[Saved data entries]
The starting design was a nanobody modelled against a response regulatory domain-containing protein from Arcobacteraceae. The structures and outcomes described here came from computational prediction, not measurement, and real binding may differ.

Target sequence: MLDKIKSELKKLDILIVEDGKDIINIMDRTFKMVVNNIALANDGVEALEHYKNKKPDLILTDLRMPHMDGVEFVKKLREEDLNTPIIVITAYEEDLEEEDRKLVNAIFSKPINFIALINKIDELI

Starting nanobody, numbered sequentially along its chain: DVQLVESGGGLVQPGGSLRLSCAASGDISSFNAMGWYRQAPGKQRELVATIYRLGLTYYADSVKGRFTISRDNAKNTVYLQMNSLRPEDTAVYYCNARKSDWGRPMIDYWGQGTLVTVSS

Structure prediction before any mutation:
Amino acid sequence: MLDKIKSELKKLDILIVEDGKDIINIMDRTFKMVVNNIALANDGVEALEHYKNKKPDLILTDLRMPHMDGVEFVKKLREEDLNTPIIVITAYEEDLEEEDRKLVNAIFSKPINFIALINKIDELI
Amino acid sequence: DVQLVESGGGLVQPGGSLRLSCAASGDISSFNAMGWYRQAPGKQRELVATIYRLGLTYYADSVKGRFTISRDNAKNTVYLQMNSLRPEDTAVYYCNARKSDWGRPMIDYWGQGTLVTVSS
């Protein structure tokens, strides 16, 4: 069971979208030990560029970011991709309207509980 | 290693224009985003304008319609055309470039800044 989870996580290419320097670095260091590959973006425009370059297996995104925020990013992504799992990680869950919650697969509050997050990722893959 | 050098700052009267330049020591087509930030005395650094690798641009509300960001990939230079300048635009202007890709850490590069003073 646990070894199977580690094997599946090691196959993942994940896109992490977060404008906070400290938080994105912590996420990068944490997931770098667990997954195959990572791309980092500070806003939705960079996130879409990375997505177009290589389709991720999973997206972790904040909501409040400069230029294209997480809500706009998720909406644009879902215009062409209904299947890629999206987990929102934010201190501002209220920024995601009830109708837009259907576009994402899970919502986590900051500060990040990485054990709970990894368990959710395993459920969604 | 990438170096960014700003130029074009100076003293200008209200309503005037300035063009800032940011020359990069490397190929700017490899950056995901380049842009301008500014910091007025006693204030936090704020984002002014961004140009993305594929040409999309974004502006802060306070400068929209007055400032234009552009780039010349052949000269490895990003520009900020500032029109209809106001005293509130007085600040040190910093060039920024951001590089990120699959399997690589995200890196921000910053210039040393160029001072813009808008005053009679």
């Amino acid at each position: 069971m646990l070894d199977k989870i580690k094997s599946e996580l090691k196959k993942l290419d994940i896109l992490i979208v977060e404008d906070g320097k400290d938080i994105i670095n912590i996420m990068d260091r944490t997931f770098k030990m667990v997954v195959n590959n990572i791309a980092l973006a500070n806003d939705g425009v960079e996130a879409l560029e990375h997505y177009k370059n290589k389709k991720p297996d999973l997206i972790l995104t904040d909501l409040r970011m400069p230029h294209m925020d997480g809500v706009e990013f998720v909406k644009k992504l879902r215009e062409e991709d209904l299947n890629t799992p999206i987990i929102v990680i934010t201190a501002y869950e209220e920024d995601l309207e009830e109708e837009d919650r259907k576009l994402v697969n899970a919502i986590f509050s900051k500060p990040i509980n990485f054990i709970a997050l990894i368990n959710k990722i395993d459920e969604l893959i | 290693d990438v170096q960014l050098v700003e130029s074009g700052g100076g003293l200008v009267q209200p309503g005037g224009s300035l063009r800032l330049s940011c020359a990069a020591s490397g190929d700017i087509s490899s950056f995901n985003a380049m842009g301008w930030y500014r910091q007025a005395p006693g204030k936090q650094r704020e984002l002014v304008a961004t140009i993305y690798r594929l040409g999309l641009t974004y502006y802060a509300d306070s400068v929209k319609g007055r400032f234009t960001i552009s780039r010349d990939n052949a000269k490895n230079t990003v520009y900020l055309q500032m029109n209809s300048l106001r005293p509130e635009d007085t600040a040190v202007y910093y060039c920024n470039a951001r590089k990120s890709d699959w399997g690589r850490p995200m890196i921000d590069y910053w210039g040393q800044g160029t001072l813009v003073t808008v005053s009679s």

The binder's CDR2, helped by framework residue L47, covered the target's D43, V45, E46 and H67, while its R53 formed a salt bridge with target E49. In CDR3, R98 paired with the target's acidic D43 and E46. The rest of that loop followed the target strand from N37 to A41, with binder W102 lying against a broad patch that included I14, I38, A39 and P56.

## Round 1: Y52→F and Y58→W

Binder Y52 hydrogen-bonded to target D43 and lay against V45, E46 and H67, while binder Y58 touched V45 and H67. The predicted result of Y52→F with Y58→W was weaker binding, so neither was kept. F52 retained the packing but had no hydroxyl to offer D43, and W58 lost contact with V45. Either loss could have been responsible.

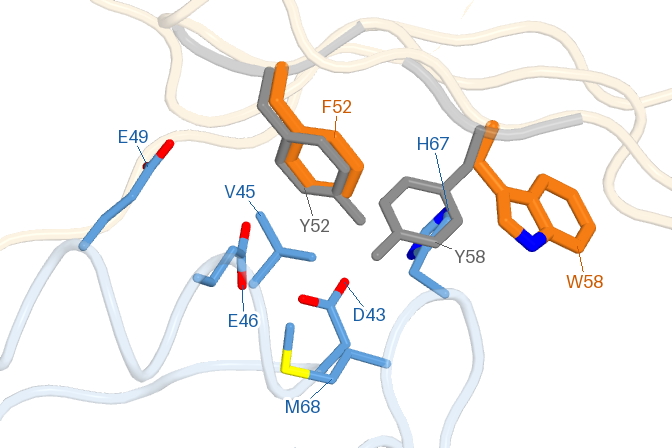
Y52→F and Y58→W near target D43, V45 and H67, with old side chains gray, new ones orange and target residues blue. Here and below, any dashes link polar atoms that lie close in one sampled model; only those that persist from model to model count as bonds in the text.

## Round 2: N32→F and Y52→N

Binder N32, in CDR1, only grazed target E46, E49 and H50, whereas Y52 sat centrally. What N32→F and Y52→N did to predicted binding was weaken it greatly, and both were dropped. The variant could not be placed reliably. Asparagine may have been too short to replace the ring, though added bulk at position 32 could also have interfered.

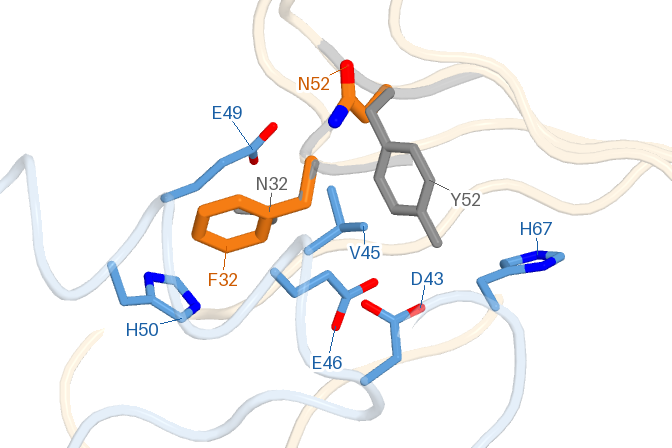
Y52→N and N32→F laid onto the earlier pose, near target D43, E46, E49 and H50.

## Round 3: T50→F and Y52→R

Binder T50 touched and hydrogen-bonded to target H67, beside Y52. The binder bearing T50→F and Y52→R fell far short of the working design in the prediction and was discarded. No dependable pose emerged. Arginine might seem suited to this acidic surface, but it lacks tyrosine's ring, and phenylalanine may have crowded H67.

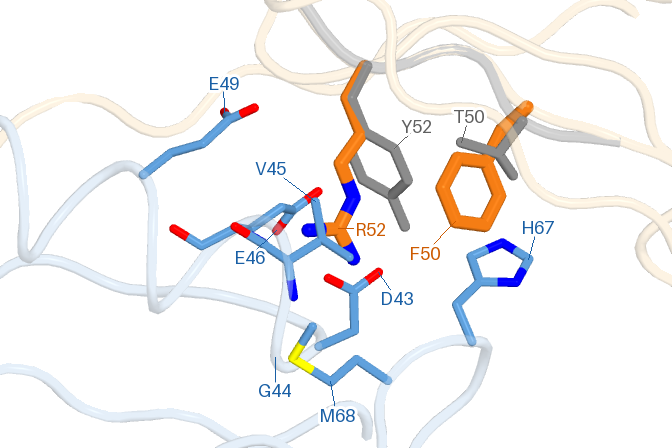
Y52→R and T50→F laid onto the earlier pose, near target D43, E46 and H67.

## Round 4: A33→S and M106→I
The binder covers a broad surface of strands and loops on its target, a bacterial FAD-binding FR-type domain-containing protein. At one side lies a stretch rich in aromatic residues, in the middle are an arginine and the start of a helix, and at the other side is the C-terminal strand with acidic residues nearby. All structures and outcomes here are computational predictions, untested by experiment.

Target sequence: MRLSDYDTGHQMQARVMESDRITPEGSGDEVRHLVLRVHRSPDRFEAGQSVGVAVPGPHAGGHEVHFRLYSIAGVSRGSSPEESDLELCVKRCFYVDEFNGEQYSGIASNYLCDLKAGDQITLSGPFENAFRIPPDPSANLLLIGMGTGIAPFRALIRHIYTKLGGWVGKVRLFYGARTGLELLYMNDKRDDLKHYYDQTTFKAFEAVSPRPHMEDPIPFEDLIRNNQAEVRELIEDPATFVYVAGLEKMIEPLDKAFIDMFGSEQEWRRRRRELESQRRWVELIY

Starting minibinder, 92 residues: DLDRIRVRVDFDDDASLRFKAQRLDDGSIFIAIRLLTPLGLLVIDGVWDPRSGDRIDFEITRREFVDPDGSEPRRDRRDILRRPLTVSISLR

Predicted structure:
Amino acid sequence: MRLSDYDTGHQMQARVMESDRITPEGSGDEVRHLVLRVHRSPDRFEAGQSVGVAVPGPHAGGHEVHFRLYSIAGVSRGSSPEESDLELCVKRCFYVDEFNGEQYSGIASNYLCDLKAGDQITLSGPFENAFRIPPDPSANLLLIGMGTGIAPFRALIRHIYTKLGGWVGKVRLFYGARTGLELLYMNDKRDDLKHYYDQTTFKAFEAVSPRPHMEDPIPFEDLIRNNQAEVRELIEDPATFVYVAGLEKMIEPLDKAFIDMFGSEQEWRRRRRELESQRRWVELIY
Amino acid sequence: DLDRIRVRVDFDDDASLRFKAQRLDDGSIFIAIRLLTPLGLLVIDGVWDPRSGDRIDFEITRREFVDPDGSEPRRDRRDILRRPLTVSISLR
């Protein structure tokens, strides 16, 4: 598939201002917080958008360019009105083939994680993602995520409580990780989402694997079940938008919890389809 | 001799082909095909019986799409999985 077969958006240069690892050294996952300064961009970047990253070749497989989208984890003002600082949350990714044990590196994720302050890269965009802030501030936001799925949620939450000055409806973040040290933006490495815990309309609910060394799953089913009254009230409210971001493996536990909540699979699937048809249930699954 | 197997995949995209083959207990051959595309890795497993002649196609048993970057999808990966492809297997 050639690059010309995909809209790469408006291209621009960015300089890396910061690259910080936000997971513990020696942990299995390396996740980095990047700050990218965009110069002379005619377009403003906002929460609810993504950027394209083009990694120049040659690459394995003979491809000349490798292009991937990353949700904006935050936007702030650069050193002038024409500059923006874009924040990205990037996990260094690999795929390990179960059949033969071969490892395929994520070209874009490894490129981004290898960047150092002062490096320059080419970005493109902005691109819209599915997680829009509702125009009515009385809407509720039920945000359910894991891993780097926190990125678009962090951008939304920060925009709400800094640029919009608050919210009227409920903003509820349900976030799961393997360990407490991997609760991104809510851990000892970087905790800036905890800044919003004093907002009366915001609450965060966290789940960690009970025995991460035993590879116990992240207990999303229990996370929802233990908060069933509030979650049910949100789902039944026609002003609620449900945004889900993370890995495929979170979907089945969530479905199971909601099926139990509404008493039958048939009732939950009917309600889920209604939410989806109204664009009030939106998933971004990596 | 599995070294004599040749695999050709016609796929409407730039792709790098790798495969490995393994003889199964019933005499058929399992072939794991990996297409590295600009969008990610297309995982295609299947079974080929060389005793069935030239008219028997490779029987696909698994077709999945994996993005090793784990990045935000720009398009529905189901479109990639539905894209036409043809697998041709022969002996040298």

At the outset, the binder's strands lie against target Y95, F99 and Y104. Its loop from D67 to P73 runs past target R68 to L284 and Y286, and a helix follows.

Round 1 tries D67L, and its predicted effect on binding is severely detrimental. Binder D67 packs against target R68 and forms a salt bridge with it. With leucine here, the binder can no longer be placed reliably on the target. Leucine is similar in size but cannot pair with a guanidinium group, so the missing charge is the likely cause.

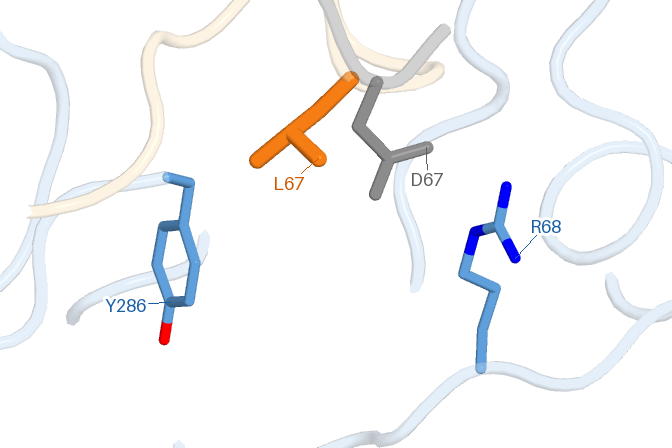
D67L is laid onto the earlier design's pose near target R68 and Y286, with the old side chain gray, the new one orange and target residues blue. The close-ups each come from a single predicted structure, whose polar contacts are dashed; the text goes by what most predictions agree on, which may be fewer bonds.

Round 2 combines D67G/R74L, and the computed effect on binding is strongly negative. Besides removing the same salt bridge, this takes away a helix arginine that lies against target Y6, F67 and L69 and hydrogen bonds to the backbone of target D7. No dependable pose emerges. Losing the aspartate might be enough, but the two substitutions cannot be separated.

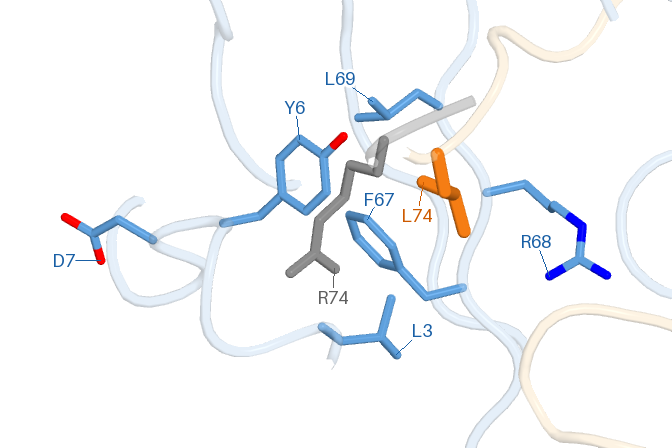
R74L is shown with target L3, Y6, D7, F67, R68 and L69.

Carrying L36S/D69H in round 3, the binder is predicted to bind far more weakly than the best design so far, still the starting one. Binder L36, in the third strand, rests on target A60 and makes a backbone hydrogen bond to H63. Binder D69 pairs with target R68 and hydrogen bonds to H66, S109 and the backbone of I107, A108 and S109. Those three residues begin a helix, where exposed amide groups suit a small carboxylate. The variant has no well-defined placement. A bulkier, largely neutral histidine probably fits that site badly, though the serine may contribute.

## What is being asked
Give a count of the lines above that include the word "DVQLVESGGGLVQPGGSLRLSCAASGDISSFNAMGWYRQAPGKQRELVATIYRLGLTYYADSVKGRFTISRDNAKNTVYLQMNSLRPEDTAVYYCNARKSDWGRPMIDYWGQGTLVTVSS", and add nothing to it.

## Answer space
2